Weaknesses: - The design of search space could be improved (Table 2). It introduces 12 element-wise ops and 3 aggregation ops (1st, 2nd moments). The searched EvoNorms heavily utilize the 3 aggregation ops. It will be more interesting to introduce more aggregation ops. - The search cost overhead is not cheap. It needs 2 days with 5000 CPU workers. It does not report how fast it could be if using GPUs. This may limit the applicability if the CIFAR-10 proxy task need to be changed. - The experimental results are not sufficiently thorough. The EvoNorms are searched jointly with three types of neural architectures (resnet-50, mobilenetv2, efficientnet-b0) with less number of channels used. First, the searched EvoNorms are not tested beyond the three architectures, e.g., resnext and densenets. So it is not clear if how applicable the EvoNorms are for neural architectures that are not included in the searching phase. Second, even for three architectures used in search, it will be better to see how the searched EvoNorms work for deeper variants such as resent-101. These two missing experiments are important since BatchNorm/GroupNorm-ReLU are generic and the performance gain of the reported experiments are not significantly high. - Some theoretical analyses will definitely help understanding the searched EvoNorms if presented. For example, some analyses could be done similar in spirit to "How Does Batch Normalization Help Optimization? by S. Santurkar et al".

Correctness: Yes, they seem to be correct based on the reviewer's understanding.

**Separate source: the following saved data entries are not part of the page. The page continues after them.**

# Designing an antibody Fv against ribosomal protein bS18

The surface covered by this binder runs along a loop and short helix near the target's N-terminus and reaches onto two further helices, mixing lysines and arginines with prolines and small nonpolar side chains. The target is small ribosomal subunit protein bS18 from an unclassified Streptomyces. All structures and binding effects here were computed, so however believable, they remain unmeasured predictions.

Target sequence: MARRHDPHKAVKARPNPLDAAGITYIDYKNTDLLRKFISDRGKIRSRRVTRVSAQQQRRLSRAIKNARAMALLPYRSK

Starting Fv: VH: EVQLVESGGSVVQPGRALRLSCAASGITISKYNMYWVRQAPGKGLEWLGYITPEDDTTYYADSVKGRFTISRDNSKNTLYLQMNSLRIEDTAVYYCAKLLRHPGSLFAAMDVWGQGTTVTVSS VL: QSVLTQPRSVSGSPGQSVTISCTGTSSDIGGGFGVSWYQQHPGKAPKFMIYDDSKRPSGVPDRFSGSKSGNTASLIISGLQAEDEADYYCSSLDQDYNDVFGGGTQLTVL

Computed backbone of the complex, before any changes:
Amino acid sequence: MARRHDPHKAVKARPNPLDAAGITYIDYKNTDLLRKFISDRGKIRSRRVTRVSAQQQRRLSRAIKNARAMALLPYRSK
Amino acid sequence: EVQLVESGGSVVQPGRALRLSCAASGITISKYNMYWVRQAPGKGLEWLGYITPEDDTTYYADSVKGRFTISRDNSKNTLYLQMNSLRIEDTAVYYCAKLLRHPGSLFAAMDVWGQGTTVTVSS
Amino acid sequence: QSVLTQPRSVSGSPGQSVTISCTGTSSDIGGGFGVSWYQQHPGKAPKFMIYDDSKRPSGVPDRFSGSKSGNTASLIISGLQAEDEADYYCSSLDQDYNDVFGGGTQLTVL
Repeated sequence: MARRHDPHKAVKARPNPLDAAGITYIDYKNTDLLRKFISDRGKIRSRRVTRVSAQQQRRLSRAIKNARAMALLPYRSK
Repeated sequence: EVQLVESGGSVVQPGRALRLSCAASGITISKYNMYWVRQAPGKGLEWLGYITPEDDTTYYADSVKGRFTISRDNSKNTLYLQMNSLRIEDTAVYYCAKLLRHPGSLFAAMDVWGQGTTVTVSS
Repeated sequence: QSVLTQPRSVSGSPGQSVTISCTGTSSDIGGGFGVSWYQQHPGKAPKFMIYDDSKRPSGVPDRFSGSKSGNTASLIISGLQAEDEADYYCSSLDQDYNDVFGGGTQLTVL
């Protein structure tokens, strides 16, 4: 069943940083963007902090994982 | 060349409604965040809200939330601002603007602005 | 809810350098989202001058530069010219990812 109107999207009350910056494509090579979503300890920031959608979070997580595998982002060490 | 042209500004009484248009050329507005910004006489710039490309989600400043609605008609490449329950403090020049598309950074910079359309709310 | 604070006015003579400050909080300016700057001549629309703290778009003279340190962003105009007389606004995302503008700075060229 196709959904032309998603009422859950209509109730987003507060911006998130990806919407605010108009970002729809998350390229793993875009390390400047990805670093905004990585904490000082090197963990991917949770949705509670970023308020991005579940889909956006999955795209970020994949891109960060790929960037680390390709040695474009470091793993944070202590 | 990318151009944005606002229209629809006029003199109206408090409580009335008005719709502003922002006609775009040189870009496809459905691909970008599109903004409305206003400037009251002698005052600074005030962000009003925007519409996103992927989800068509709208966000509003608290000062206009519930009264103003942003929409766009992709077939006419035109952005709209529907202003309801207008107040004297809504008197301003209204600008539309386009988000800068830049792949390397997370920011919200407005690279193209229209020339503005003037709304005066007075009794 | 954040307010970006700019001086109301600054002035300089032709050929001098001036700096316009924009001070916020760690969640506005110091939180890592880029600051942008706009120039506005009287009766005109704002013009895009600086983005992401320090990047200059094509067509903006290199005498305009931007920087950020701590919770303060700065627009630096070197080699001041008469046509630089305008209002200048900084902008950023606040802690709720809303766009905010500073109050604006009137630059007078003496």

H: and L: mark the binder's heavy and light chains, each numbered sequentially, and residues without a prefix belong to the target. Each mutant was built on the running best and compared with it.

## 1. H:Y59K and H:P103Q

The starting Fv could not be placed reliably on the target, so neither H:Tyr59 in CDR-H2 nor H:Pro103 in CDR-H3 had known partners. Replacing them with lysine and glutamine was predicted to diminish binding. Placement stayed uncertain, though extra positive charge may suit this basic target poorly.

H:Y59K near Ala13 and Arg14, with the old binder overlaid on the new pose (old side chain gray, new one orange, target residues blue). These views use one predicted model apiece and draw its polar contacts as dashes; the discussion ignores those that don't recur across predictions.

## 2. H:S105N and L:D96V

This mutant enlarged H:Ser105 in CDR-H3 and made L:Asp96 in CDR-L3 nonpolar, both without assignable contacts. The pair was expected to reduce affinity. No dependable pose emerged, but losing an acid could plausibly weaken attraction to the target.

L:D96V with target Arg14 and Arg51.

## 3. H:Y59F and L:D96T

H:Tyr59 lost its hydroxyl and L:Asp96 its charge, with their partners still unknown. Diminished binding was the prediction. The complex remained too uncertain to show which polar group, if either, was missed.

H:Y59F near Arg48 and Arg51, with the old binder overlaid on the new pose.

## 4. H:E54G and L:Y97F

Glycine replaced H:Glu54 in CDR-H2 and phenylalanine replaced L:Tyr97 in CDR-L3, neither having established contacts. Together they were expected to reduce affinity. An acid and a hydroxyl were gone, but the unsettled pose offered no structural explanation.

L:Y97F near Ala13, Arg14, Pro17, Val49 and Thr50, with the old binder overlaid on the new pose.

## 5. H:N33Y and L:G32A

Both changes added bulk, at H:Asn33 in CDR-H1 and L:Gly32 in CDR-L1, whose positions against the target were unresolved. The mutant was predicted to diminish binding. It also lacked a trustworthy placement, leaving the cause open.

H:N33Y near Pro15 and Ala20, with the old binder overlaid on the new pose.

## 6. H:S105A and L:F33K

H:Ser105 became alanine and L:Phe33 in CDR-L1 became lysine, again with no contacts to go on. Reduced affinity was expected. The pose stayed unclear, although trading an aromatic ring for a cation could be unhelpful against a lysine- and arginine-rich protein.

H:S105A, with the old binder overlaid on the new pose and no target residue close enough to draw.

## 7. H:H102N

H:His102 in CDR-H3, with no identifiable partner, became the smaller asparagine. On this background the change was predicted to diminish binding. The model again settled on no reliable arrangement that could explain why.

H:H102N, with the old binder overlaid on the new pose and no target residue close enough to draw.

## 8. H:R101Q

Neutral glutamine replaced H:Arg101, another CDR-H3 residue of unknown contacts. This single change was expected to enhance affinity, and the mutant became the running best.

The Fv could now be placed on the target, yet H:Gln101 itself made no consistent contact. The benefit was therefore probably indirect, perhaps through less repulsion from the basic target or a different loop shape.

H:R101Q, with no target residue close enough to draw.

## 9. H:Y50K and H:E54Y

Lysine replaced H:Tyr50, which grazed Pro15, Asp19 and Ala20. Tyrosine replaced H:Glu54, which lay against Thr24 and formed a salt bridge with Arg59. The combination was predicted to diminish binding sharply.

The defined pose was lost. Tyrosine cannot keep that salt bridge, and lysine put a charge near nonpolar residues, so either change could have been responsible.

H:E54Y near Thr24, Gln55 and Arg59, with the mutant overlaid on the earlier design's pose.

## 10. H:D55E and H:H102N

Clarity: The paper is easy to follow.

Relation to Prior Work: Yes, discussions on related work are sufficient.

Reproducibility: Yes

Additional Feedback: Post-rebuttal update: Thank the authors for their efforts in the rebuttal. Most of my concerns have been addressed. After going through other reviewers' comments, I think the paper has some interesting observations, but the cost over improvement may not be justified well. I slightly increase my overall score.